In $\triangle$ ABD and $\triangle$ CDO,

AO = OC (Given )

$\angle$ AOB = $\angle$ COD (Vertically opposite angles )

BO = DO (Given )

So, $\triangle$ ABD $\cong$ $\triangle$ CDO (By SAS)

$\angle$ BAO = $\angle$ DCO (CPCT)

$\angle$ BAO and $\angle$ DCO are alternate angle and are equal .

So, AB || DC ..............1

Also AD || BC ...............2

From 1 and 2,

$\angle A+\angle C=180 \degree$ ......................3(sum of opposite angles)
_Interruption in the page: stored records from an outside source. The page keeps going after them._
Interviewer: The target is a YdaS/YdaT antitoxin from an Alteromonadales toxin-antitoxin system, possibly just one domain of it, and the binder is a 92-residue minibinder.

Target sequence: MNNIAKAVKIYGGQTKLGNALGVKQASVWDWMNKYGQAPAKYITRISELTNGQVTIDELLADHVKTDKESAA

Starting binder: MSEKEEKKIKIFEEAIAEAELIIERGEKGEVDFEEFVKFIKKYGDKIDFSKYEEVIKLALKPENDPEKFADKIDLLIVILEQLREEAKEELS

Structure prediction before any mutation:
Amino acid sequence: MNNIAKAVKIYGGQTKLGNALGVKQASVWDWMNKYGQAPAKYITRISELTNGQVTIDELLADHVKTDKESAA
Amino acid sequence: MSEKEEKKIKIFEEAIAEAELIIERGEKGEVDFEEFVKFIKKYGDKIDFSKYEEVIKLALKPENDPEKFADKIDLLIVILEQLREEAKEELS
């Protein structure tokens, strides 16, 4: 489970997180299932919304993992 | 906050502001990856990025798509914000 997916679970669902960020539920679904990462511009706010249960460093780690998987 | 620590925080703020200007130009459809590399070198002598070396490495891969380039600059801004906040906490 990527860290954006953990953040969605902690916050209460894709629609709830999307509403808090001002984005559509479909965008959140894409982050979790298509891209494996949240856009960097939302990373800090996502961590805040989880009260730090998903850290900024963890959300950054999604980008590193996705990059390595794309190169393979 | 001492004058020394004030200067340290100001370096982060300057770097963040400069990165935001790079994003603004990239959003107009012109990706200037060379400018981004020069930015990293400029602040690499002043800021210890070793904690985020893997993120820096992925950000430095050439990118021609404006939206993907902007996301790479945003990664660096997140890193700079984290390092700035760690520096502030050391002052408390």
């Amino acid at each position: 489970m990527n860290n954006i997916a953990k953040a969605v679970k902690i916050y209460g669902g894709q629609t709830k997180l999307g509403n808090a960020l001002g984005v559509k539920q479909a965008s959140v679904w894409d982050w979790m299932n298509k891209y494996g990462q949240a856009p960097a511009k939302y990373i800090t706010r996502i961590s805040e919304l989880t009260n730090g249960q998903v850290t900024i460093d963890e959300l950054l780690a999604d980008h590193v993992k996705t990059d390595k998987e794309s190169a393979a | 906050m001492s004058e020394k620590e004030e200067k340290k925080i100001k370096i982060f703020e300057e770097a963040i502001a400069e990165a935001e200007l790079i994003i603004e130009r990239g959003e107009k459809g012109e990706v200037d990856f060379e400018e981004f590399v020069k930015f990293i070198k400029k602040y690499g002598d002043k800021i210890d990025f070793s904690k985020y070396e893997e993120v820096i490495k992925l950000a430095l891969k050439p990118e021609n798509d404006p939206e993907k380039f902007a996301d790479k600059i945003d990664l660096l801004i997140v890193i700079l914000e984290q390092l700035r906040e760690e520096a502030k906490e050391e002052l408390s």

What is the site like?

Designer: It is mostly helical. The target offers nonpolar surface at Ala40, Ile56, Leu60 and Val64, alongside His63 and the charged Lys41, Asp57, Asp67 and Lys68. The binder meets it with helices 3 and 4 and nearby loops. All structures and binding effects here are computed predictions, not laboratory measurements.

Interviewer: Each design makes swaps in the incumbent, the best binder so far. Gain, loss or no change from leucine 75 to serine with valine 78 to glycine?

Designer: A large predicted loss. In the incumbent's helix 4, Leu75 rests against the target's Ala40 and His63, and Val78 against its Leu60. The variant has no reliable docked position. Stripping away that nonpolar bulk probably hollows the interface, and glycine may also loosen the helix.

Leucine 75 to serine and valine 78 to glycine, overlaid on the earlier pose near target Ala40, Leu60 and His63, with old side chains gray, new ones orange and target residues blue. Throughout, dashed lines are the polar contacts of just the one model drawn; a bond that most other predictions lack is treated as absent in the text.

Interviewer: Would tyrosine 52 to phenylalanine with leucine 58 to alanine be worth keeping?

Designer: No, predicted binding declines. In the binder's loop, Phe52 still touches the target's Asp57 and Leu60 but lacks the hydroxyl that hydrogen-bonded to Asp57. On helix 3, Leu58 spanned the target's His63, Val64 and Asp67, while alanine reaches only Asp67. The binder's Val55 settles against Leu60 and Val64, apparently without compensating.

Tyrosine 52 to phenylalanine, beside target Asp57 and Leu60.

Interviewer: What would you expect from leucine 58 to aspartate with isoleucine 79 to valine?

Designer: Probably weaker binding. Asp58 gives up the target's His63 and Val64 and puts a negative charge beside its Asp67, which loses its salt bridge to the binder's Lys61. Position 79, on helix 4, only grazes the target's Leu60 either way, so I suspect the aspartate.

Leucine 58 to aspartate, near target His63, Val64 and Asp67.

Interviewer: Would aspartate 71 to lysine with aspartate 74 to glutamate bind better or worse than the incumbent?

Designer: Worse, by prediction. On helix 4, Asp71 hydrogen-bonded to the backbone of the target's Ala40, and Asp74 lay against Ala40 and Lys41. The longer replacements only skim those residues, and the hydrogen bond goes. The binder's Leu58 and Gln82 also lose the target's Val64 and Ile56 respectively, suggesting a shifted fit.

$\angle$ A = $\angle$ C ................................4(Opposite angles of the parallelogram )

From 3 and 4,

$\angle A+\angle A=180 \degree$

$\Rightarrow 2\angle A=180 \degree$

$\Rightarrow \angle A=90 \degree$

BD is a diameter of the circle.

Similarly, AC is a diameter.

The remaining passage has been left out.